The FTF penalty of $600 is reduced by the FTP penalty of $60 making the adjusted FTS penalty $540. Then adding the FTP penalty of $60 still due even though it reduces the FTF penalty makes up total assesed penalty of $600. Still confused? If so, easiest way to avoid this is to pay your taxes!
As mentioned there are also underpayment penalties owing to some fault of the tax payer. However there are also the following penalties, listed in order of their severity.
- Criminal fraud. This is simply tax evasion, which is illegal. If convicted of this penalty the tax payer will be subject to heavy court determined fines, imprisonment or both (see pic below for an example).
- Civil fraud: This is essentially tax payer fraud that does not rise to the level of criminal fraud. If imposed, the penalty is 75% of the portion of tax underpayment attributable to fraud.
- Negligence: This accuracy related penalty is imposed if any part of the underpayment, due to tax payer neglect, or to disregard of the tax rules and regulations without the intent to defraud. The penalty is 20% of the portion of the underpayments attributable to the negligence.
- Frivolous Return: A frivolous return is one that emits certain information necessary to determine the tax payer’s tax liability, such as her Social Security number. Usually, such a return is filed by a protester who is attempting to pester the IRS and make it’s job more difficult. The penalty is $500 for each frivolous return filed.
Filing Tax Return Late Example
Let’s look at another example. Charles filed a timely tax return but is later required to pay an additional $15,000 in tax. This amount, 6,000, is attributable to the tax payer’s negligence. The negligence penalty will be a 20% penalty applied to the negligent component. Therefore, the total amount of penalty imposed on Charles is $1,200. 6,000 times 20%.
Don’t Forget The Tax Extension
If it’s getting close to the wire and you still don’t have all your tax information together, you still can file a tax extension. The key on the extension is paying an estimated tax in the event that you owe. If you haven’t paid any tax throughout the year, or not enough; then the same interest and penalties would apply. If you can’t pay your taxes, you still have options. As a last result, you could pay your tax with a credit card. Don’t assume it’s as convenient as it sounds.
How Do You File Taxes After It’s Too Late?
When you finally realize that you haven’t file your tax return, it’s best to file sooner than later (obviously). You’ll want to collect all your tax documents for the years that you didn’t file.
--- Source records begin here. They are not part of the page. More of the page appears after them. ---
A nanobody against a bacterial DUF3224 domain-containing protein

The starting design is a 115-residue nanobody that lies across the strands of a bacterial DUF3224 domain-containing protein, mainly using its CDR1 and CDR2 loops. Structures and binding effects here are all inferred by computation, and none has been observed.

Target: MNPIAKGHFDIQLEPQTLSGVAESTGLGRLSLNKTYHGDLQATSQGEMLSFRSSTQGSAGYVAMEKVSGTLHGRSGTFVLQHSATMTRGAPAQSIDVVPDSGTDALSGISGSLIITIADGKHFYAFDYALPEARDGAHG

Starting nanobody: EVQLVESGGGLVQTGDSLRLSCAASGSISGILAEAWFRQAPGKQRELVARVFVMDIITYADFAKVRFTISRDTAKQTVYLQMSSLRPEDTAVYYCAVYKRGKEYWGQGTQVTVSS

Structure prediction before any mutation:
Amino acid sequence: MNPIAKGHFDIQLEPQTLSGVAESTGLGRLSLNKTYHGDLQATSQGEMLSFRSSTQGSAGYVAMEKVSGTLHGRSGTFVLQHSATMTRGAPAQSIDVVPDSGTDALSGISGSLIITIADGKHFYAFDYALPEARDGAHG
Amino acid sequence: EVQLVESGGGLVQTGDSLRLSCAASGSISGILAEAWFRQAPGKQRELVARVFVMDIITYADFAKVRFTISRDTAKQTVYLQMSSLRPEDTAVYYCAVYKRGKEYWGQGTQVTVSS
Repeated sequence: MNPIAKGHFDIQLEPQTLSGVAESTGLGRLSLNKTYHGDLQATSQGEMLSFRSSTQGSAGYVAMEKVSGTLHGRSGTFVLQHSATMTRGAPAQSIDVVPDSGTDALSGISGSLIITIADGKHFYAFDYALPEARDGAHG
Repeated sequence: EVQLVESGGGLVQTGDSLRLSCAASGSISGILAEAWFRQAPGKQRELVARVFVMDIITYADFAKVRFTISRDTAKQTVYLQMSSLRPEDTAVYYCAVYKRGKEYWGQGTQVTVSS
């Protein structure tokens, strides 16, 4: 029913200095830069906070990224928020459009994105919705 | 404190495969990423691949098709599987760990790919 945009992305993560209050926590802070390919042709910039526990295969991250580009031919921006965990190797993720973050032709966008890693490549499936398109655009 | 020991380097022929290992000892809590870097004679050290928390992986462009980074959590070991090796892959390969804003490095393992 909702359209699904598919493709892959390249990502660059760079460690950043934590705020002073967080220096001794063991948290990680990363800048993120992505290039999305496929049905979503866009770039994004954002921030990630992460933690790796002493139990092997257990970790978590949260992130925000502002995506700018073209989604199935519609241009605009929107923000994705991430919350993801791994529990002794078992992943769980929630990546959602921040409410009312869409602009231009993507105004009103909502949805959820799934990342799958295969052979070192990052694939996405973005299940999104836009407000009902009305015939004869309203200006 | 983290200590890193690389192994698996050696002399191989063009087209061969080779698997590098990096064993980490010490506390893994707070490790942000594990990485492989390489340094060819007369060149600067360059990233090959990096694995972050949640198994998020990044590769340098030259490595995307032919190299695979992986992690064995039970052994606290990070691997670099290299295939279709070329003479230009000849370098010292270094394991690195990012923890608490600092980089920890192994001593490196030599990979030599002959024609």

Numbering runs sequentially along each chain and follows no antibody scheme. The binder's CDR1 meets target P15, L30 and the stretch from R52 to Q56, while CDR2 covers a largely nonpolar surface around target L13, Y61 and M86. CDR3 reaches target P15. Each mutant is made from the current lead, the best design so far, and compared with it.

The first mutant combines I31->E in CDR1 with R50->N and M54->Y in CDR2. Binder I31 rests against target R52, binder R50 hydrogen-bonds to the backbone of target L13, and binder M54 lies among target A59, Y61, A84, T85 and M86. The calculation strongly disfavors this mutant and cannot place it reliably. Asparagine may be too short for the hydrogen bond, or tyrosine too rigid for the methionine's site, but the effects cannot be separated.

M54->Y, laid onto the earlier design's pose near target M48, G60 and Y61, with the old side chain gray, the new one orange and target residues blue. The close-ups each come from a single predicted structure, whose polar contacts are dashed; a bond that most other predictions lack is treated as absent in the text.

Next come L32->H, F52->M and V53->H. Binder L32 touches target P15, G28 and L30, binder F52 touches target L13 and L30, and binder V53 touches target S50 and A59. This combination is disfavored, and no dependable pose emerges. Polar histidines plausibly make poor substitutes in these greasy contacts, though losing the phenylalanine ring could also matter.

Yes, that’s a lot of paperwork to collect, but remember that you are dealing with IRS. The more you can find the better.
If taxes seem like advanced chemistry to you, then hire a tax professional (CPA preferred) to help you through the process. Be ready to pay some or all of the back tax that is owed. If you can’t afford it immediately, you should be able to strike a deal with the IRS. Remember, the IRS is not a “four letter” word. They will work with you if you show you are willing to cooperate.
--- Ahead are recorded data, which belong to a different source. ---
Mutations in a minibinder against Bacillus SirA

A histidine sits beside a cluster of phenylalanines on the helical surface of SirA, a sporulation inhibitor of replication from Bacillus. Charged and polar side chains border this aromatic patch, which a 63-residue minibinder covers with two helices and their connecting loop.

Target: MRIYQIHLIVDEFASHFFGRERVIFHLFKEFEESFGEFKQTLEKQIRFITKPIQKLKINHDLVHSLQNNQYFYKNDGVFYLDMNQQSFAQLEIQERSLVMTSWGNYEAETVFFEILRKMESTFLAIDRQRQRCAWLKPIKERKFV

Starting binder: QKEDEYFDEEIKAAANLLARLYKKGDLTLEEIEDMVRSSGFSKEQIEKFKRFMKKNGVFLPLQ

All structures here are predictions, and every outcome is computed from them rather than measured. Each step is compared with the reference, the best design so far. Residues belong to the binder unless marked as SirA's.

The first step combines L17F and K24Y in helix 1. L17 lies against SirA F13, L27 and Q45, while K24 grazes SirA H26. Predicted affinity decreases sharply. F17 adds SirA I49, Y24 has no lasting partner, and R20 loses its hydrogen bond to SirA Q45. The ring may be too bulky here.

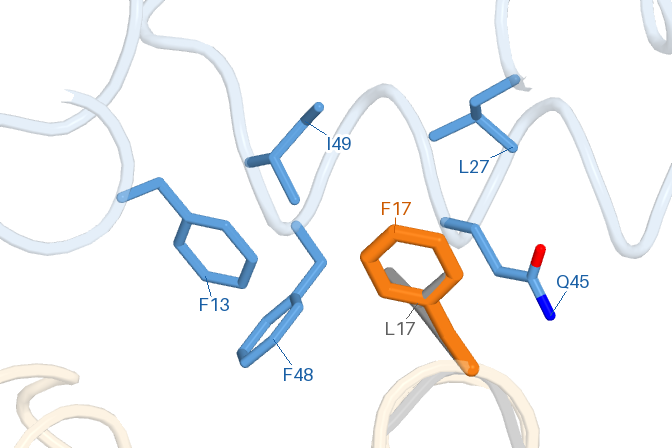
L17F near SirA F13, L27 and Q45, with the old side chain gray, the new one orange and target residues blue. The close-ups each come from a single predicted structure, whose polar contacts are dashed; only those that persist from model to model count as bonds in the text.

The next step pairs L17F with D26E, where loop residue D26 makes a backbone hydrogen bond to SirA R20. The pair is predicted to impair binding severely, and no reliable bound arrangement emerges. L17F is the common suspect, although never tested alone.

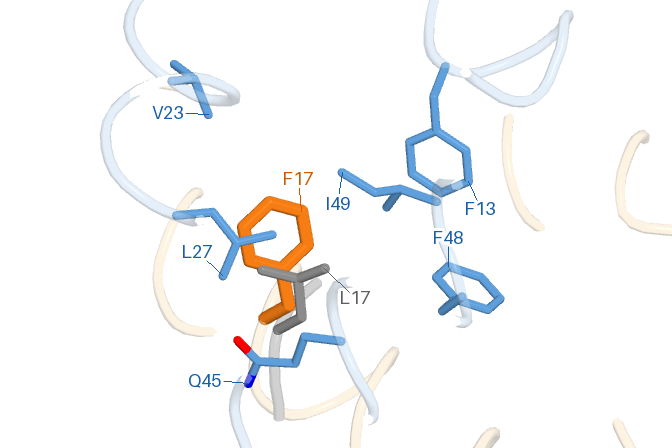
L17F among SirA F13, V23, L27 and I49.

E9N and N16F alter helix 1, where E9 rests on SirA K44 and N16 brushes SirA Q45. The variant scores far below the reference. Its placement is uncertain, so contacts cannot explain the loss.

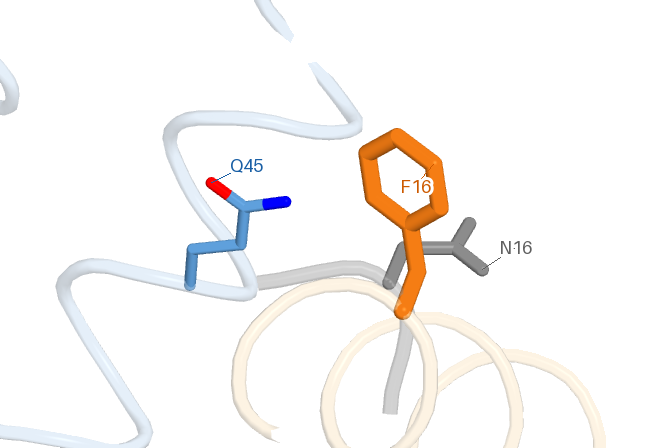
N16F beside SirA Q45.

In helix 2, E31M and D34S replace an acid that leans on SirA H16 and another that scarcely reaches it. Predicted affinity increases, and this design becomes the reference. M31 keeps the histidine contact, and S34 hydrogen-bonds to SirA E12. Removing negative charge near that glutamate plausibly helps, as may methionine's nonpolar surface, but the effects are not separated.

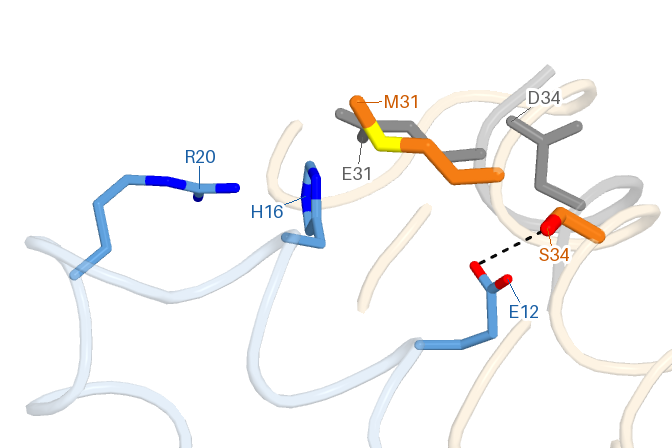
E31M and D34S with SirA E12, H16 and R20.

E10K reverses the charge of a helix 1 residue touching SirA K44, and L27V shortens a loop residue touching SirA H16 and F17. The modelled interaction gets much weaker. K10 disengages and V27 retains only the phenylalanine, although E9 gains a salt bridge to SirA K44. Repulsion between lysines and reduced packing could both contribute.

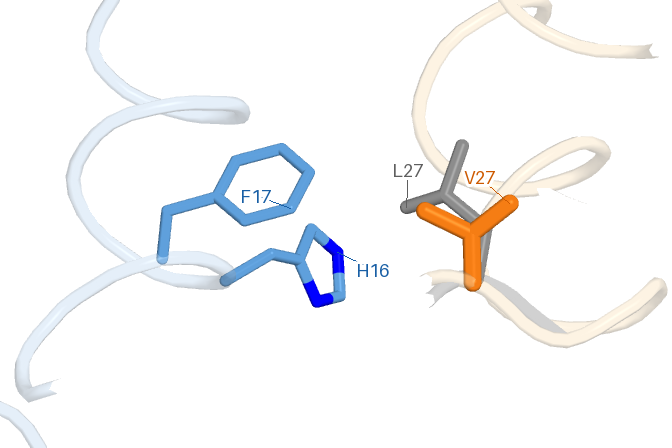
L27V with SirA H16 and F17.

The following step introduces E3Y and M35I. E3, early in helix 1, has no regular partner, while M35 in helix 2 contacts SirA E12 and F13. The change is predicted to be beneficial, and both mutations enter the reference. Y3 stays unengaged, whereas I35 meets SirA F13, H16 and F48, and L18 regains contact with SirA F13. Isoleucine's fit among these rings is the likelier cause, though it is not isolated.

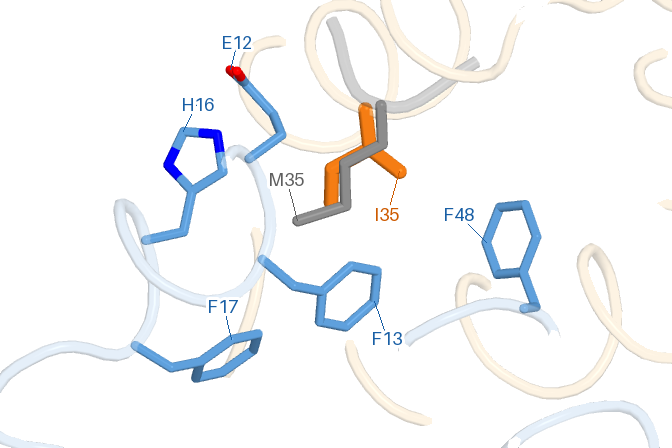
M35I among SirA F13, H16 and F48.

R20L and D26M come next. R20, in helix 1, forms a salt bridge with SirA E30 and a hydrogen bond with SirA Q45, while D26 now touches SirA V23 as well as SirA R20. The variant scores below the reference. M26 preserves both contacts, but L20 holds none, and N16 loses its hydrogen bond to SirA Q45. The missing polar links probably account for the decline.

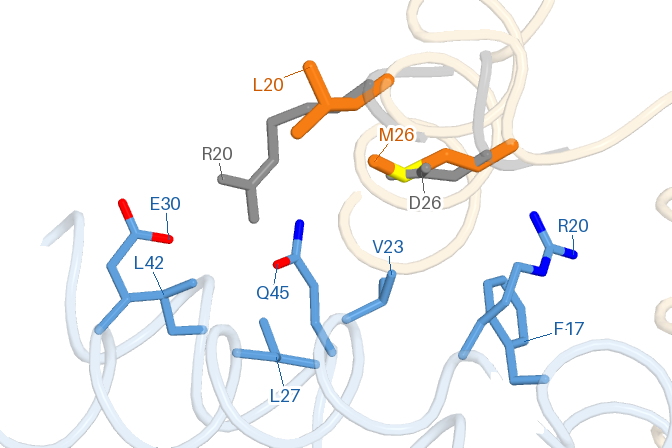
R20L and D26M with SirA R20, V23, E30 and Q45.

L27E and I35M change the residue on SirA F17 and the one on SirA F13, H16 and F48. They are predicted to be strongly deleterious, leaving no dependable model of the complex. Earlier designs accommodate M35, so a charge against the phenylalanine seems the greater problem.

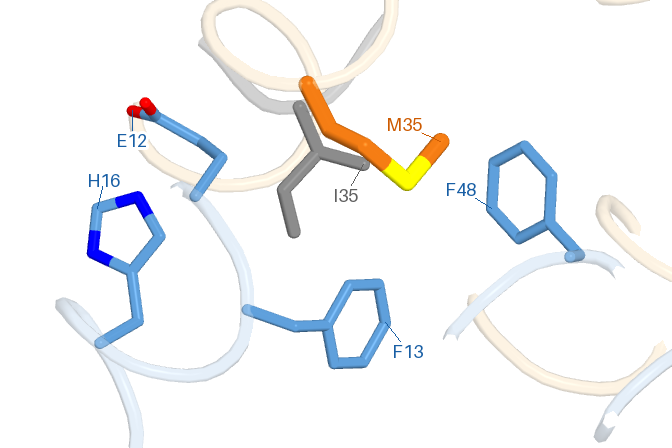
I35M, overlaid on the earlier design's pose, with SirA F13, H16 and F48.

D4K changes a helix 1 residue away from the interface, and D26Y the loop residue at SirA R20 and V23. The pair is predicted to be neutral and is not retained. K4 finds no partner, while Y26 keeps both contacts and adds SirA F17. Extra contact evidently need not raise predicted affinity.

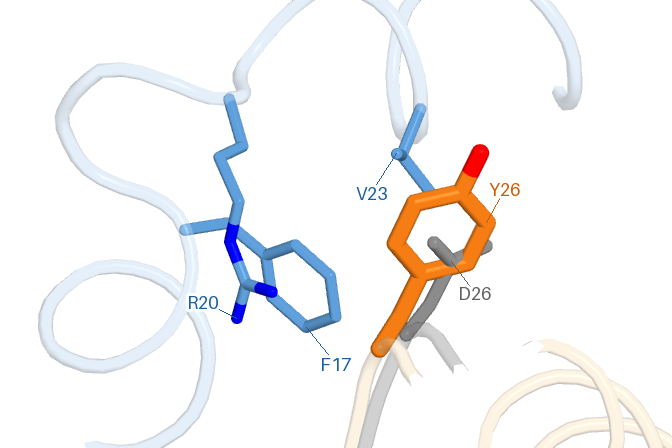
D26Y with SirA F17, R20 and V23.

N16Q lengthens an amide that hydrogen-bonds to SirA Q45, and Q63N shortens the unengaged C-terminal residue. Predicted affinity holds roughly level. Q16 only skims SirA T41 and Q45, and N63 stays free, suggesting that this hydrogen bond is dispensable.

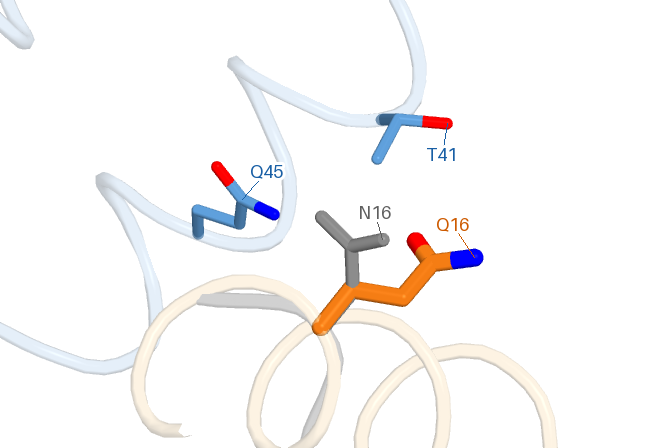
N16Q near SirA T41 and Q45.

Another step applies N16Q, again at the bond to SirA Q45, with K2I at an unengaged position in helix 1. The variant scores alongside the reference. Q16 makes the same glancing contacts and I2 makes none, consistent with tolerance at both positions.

File Your Tax Return and Avoid the Headache

It Could Happen to You
In conclusion, failing to file a tax return and pay your respective tax bill can be of serious consequence. There are have been many high profile cases of individuals who failed to pay their appropriated tax bill. If the big names can’t cheat the IRS, why do you think you’ll get away with it? Just ask or man Wesley. Morale of the story: File your return and pay your taxes.